RECORDS FOR THIS EXERCISE: Begin
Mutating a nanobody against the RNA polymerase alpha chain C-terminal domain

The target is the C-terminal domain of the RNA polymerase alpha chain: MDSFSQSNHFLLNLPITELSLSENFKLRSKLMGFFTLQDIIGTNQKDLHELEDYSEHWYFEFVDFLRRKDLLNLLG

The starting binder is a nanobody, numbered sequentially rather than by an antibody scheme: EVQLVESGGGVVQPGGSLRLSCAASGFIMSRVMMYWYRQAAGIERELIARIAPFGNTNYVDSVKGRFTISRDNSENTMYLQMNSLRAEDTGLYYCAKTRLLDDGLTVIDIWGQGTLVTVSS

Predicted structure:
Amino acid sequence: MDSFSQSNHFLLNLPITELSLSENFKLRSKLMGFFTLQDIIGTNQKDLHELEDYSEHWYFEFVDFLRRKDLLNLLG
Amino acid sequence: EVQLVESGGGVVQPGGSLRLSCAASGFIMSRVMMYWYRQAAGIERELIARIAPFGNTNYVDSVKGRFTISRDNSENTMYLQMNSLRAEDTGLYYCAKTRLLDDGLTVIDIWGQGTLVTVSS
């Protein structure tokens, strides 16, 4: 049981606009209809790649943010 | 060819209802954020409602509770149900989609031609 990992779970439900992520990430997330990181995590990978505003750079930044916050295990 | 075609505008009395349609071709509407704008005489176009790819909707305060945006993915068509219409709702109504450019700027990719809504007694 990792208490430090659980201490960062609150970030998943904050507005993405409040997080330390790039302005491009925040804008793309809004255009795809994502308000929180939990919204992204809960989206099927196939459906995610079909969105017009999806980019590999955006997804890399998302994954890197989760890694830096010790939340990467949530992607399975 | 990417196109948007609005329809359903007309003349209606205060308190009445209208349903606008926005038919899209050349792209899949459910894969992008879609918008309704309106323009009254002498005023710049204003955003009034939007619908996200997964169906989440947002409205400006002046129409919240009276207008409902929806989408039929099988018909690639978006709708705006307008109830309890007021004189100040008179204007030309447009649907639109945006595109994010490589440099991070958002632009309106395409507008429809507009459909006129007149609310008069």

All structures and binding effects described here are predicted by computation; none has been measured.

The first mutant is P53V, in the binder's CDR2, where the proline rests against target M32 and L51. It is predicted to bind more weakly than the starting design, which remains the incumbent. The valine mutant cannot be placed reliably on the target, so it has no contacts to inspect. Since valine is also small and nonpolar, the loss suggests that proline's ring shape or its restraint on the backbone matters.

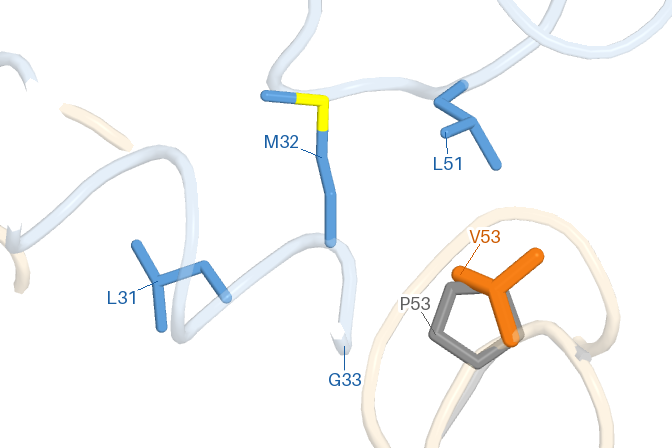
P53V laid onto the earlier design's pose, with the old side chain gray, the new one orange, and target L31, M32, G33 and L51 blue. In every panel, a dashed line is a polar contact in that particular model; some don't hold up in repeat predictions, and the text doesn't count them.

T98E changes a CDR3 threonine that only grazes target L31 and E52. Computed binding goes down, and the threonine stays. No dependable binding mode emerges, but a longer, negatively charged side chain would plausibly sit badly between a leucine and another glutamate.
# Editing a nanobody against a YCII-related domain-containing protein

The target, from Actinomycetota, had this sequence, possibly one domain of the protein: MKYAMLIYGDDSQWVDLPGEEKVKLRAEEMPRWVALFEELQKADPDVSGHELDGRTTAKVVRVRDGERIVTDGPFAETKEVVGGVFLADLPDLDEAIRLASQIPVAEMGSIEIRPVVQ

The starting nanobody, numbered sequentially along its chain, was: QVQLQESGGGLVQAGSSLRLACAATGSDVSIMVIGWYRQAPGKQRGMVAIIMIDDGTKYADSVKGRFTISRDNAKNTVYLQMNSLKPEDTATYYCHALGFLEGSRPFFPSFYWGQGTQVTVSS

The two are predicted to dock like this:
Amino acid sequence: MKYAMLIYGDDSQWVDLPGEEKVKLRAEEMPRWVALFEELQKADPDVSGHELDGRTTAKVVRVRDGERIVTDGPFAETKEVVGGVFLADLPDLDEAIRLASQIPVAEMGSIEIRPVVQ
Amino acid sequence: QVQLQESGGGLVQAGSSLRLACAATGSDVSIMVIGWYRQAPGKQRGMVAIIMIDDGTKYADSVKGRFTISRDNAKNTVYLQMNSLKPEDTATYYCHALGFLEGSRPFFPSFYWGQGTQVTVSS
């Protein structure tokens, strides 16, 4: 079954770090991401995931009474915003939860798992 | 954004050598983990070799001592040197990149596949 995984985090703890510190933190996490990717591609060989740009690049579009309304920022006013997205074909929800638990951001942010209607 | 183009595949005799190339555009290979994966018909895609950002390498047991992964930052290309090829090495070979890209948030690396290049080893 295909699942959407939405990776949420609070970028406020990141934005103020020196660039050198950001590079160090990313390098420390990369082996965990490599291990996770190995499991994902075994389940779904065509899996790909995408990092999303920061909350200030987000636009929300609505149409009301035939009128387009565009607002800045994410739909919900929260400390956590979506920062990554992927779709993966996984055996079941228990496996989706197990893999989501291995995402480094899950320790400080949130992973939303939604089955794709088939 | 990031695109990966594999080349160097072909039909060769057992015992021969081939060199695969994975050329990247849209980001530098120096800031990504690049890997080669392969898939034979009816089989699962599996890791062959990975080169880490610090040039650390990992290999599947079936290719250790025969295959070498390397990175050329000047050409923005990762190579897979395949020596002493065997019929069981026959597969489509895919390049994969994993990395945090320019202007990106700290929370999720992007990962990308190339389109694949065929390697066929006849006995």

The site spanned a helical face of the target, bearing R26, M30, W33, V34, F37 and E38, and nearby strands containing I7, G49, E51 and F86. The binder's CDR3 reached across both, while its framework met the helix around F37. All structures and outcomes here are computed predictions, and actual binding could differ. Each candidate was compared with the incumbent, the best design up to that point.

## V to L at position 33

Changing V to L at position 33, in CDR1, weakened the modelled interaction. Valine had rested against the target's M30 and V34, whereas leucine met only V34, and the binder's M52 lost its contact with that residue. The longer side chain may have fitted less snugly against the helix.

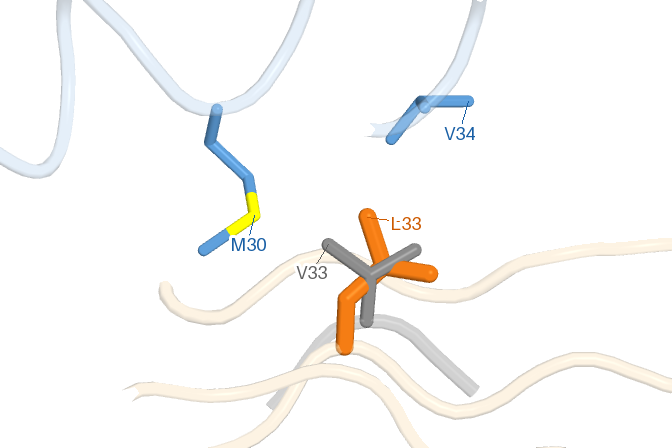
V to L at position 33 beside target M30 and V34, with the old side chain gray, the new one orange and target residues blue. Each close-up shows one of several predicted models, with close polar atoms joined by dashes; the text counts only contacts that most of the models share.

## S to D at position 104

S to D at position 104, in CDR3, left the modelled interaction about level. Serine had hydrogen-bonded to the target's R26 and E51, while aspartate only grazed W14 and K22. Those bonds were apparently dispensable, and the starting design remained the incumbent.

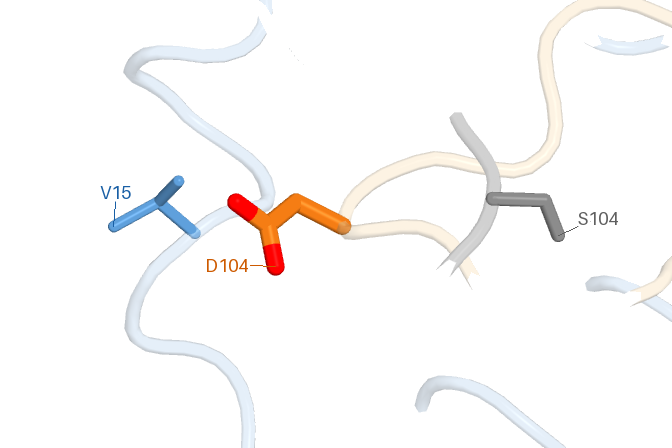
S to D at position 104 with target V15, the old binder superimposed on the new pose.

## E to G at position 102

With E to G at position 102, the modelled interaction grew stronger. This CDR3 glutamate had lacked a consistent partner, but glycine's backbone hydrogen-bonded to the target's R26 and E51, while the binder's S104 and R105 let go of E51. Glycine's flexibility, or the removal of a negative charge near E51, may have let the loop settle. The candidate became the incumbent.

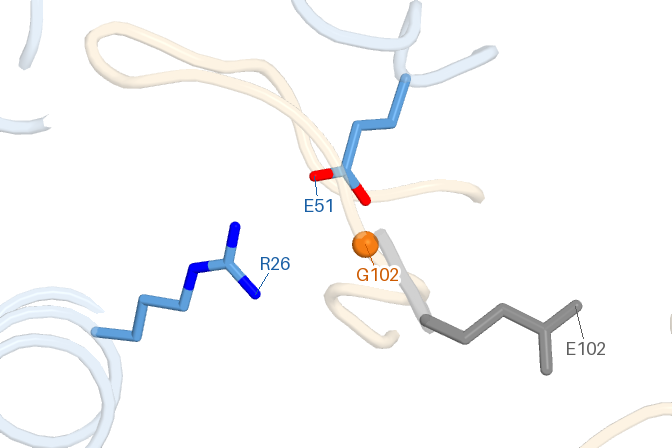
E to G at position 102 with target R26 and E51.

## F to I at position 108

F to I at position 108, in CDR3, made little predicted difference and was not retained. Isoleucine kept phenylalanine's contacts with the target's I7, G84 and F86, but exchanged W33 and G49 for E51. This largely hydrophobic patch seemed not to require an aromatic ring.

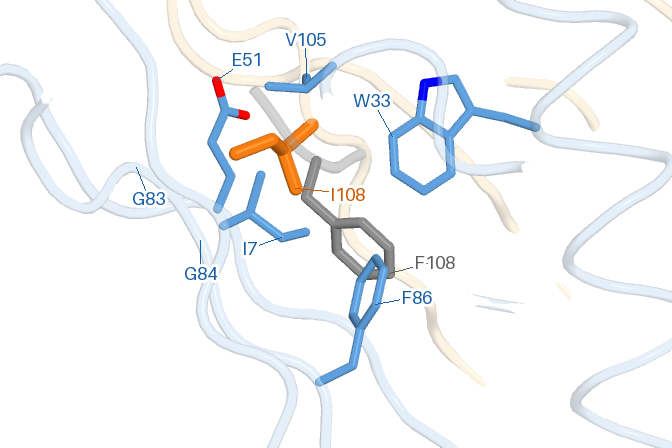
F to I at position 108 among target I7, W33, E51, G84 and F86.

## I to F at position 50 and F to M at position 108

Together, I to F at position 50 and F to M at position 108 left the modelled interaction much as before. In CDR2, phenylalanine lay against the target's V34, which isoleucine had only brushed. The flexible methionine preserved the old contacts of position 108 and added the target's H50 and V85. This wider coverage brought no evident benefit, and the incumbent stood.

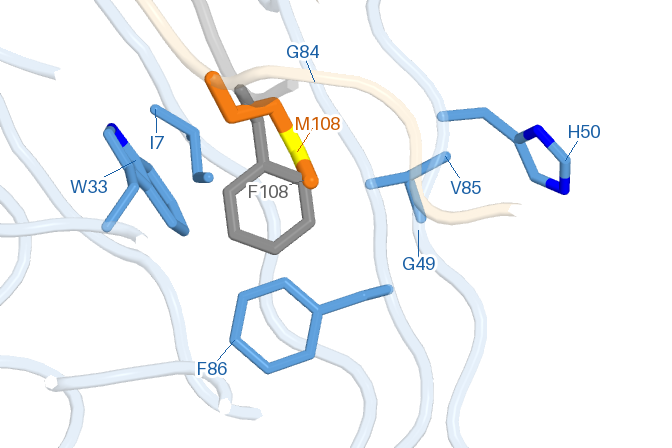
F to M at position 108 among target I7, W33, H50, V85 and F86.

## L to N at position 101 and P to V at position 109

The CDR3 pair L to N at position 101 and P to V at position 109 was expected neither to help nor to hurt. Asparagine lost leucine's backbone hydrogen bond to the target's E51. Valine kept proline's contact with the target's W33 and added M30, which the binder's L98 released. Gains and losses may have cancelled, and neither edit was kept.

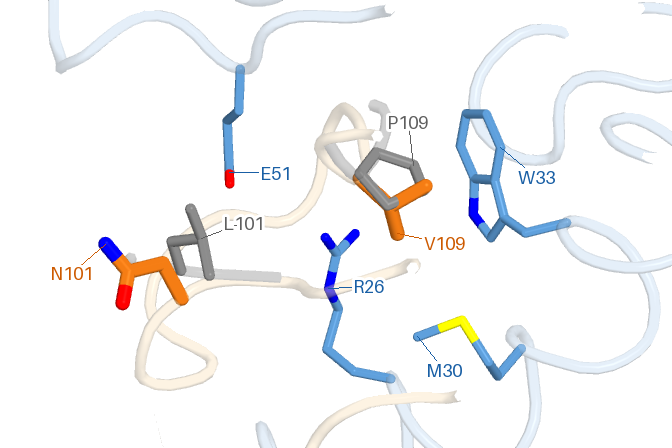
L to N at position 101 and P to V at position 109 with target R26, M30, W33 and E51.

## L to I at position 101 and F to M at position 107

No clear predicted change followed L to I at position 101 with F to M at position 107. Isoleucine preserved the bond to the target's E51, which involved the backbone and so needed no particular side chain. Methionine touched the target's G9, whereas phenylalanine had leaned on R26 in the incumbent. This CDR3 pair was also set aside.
RECORDS FOR THIS EXERCISE: End
-- TASK ITEM --
Return only the lines that start at the line containing "## L to N at" and finish at the last line of the entries, exactly as written and without pictures.

-- TASK RESULT --
## L to N at position 101 and P to V at position 109

The CDR3 pair L to N at position 101 and P to V at position 109 was expected neither to help nor to hurt. Asparagine lost leucine's backbone hydrogen bond to the target's E51. Valine kept proline's contact with the target's W33 and added M30, which the binder's L98 released. Gains and losses may have cancelled, and neither edit was kept.

L to N at position 101 and P to V at position 109 with target R26, M30, W33 and E51.

## L to I at position 101 and F to M at position 107

No clear predicted change followed L to I at position 101 with F to M at position 107. Isoleucine preserved the bond to the target's E51, which involved the backbone and so needed no particular side chain. Methionine touched the target's G9, whereas phenylalanine had leaned on R26 in the incumbent. This CDR3 pair was also set aside.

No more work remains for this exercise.